EXERCISE –
Beginning with the line that contains "Student: Does R97→F improve binding?", print each line to the end of the data exactly. Omit the pictures.

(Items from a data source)

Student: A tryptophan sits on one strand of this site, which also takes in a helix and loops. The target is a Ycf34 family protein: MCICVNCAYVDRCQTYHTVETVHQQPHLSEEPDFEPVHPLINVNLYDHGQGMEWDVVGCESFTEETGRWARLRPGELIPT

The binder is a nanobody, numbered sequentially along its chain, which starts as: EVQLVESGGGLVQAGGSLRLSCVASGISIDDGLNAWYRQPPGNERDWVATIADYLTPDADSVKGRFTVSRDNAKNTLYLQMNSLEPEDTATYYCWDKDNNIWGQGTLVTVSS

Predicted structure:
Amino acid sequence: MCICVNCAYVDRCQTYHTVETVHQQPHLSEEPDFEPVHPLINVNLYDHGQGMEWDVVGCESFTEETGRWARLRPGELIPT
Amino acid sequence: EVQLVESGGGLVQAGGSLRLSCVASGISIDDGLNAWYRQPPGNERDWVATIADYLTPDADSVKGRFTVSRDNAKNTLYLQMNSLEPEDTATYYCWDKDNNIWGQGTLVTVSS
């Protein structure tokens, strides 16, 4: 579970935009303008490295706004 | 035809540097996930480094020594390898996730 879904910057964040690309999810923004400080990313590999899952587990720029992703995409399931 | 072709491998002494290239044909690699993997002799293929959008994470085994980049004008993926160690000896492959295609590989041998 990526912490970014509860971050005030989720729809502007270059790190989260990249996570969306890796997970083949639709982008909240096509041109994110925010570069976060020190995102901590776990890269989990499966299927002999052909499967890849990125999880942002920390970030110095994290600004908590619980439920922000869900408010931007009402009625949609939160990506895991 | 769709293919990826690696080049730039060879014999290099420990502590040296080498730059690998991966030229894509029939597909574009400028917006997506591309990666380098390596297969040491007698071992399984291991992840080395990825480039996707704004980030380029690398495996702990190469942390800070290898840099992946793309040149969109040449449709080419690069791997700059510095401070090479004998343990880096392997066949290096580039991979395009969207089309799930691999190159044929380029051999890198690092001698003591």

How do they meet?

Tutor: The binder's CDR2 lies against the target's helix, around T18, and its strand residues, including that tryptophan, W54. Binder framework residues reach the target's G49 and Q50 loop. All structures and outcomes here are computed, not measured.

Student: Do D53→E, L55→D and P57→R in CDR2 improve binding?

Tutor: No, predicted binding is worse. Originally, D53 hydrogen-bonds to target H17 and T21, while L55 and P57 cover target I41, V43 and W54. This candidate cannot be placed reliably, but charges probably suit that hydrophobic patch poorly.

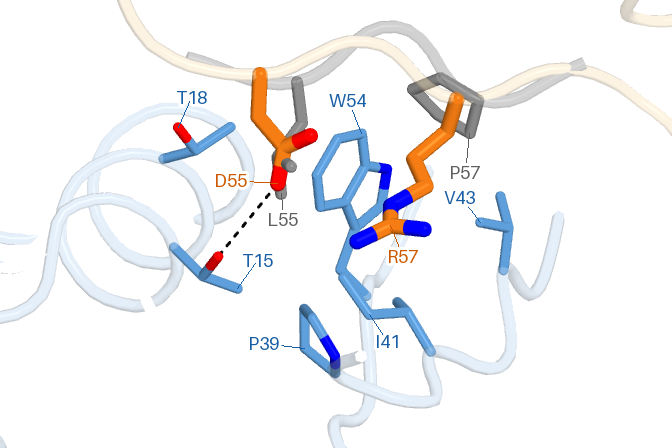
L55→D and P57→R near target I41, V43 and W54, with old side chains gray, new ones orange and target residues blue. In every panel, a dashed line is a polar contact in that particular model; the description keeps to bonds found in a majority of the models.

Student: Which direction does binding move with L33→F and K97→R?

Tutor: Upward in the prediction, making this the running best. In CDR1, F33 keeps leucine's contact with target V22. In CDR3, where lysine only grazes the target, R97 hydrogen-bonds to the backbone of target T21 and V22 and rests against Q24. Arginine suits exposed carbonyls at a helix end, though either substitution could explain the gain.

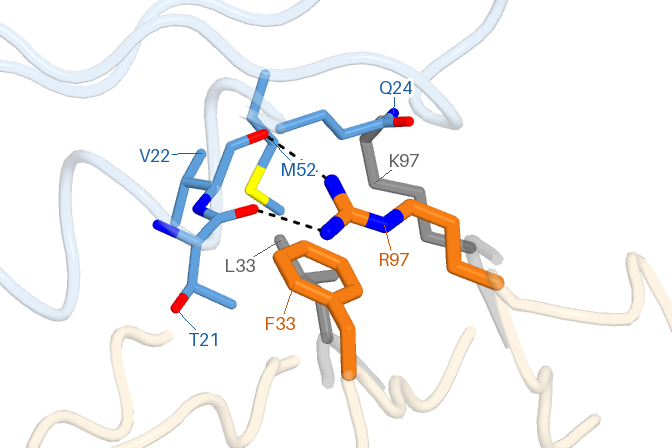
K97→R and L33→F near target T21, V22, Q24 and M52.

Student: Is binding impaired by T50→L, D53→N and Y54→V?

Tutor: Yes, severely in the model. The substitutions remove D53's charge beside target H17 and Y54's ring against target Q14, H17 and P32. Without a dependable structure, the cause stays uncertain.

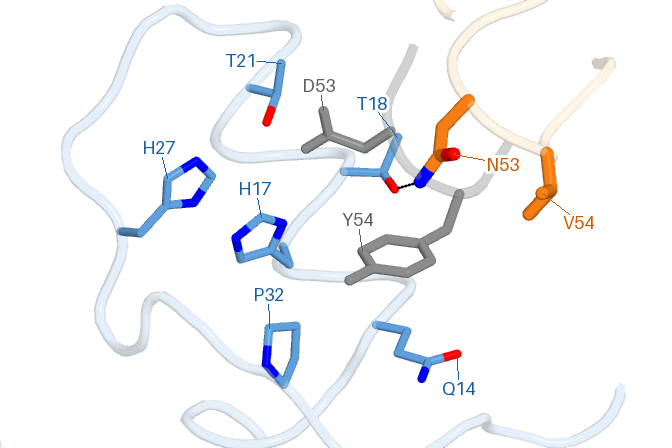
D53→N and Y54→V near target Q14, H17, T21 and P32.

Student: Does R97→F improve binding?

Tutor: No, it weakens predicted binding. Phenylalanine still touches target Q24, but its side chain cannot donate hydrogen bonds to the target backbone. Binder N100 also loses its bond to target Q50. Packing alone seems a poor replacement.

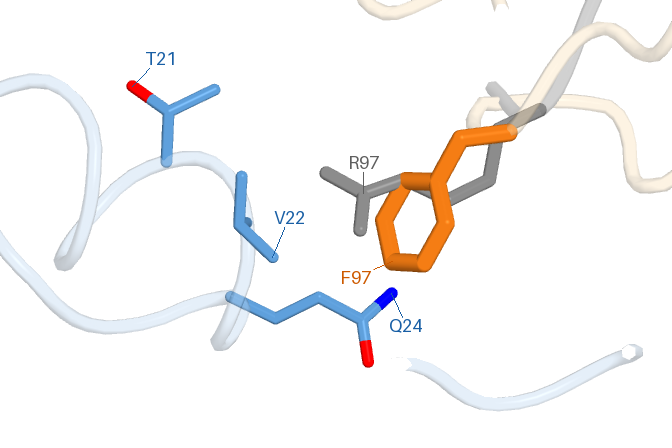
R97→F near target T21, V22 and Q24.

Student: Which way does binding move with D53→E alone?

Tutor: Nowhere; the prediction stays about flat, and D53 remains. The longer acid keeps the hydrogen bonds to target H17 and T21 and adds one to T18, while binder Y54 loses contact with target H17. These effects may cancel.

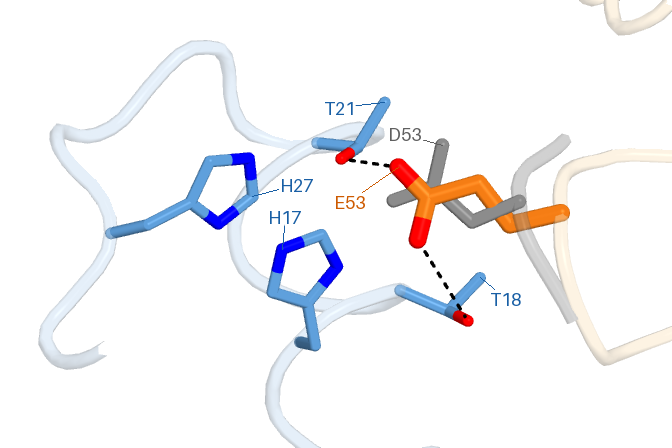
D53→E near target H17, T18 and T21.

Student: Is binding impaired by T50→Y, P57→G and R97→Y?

WRITTEN SOLUTION –
Student: Does R97→F improve binding?

Tutor: No, it weakens predicted binding. Phenylalanine still touches target Q24, but its side chain cannot donate hydrogen bonds to the target backbone. Binder N100 also loses its bond to target Q50. Packing alone seems a poor replacement.

R97→F near target T21, V22 and Q24.

Student: Which way does binding move with D53→E alone?

Tutor: Nowhere; the prediction stays about flat, and D53 remains. The longer acid keeps the hydrogen bonds to target H17 and T21 and adds one to T18, while binder Y54 loses contact with target H17. These effects may cancel.

D53→E near target H17, T18 and T21.

Student: Is binding impaired by T50→Y, P57→G and R97→Y?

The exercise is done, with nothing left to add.